Изменить размер шрифта - +
Потом турнепс был сложен в яму, и в работах наступило затишье.

В доме было сумрачно и тихо. Встревоженный ребенок не находил себе места, и то и дело звучало жалобное и возмущенное: «Мама!»

Миссис Брэнгуэн, неуклюжая, безответная, устало пробуждалась к жизни. Брэнгуэн работал теперь в усадьбе.
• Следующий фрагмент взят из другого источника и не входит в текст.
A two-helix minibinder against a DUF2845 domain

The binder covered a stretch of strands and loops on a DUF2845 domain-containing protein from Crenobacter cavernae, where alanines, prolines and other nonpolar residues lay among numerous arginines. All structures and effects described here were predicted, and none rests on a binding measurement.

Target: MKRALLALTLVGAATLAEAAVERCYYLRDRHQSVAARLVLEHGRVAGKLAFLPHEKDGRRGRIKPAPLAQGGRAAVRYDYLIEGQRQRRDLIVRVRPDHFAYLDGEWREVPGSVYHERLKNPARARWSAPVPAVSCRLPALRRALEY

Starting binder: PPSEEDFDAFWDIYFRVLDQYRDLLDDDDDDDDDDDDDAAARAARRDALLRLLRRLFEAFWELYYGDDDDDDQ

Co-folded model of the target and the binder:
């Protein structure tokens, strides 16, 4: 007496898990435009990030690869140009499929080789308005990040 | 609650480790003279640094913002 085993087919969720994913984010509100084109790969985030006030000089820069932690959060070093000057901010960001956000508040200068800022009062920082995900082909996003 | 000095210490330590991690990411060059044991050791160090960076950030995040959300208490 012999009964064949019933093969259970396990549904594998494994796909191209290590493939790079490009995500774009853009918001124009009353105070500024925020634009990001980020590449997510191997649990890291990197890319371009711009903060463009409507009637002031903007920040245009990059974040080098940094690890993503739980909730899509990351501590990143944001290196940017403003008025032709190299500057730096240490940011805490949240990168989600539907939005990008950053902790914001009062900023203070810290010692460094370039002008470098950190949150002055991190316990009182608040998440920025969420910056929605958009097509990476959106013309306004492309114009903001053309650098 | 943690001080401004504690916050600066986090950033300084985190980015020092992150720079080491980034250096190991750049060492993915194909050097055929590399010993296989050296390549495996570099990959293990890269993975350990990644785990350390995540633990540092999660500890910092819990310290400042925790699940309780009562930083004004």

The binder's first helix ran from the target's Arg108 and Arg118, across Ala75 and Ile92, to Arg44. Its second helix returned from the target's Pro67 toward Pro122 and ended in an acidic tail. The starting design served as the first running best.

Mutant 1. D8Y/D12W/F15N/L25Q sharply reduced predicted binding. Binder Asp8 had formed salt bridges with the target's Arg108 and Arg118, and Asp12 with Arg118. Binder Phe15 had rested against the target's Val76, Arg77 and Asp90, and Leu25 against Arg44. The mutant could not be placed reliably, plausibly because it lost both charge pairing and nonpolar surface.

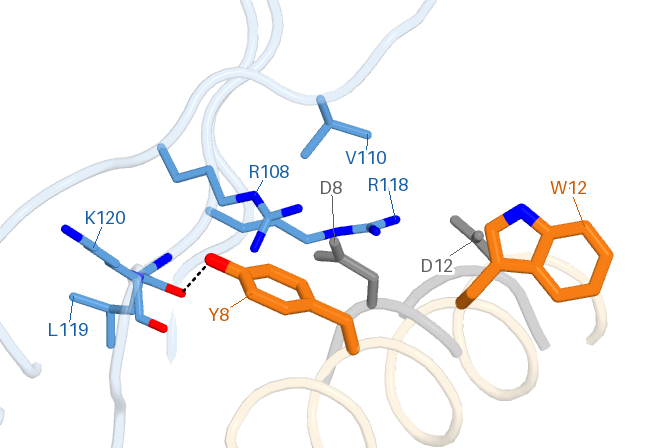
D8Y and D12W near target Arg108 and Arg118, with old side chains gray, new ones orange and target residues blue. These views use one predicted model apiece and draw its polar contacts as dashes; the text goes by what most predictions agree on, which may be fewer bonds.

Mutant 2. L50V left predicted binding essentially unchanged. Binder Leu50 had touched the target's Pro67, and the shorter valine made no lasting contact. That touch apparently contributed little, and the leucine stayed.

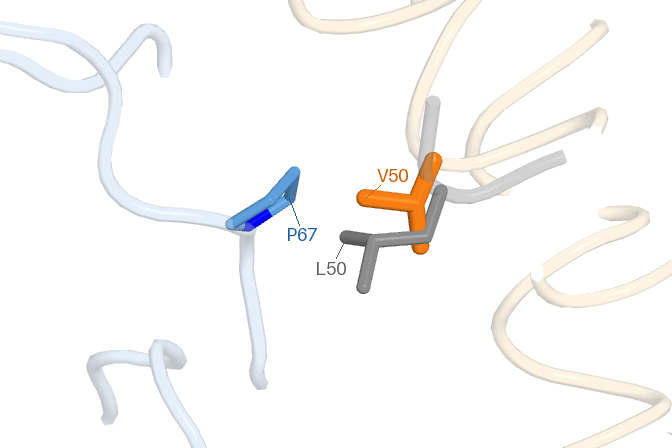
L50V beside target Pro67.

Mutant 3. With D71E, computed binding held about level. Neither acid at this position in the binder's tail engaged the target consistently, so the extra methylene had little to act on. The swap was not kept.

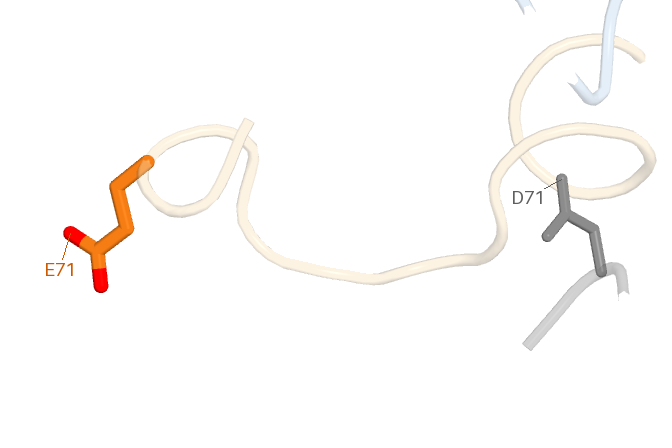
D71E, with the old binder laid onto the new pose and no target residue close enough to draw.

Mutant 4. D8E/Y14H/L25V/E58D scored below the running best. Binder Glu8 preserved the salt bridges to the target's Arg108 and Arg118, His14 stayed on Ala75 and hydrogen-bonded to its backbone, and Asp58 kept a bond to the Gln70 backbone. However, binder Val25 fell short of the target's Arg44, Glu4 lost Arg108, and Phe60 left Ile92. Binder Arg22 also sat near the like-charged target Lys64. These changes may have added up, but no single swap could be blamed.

Когда вечерами он шел на дойку, девочка, как хвост, бежала за ним. Там в уютном хлеву за замкнутыми дверями, где воздух, казалось, согревался от света фонаря, раскачивающегося над ветвистыми коровьими рогами, она глядела, как его руки мерно тянут за соски флегматичное животное, следила, как пенится и прыгает тугая струя, замечала, как неспешно, с сочувственной предусмотрительностью он то и дело отирает вислое вымя. Так они проводили дни вместе, но в отдалении друг от друга, редко когда перекидываясь словом.

Потом наступило темное время года, девочка капризничала, как будто что-то давило на нее и нигде ей не было покоя. А Брэнгуэн с головой уходил в работу, работал тяжко, и на сердце у него было тяжко и сыро, как сырая земля.

Темнело по-зимнему рано, и лампу зажигали еще до чая, запирали ставни, и все они запирались в комнате, придавленные тяжким гнетом. Миссис Брэнгуэн ложилась рано. Анна играла на полу возле ее кровати. Брэнгуэн оставался один в пустоте нижнего этажа, курил, бесчувственный даже к собственной тоске. Но убегая от нее, он старался уйти из дома.

Миновало Рождество, сырые, холодные, промозглые январские дни катились монотонной чередой, изредка прерываемой слепящим синим блеском, когда, выйдя утром на крыльцо, Брэнгуэн видел хрусталь небес, и каждый звук звоном отдавался в воздухе, и множество птиц резво гомонили в ветвях живой изгороди. Тогда настроение подымалось несмотря ни на что — на печальное отчуждение жены, на неутоленную жажду быть с ней — все это не имело значения: воздух звенел чистыми, ясными звуками, небо было как хрусталь, как гулкий колокол, а земля превращалась в твердь. Тогда он радостно принимался за работу, и глаза его горели, а на щеках вспыхивал румянец. И в нем крепла жизненная сила.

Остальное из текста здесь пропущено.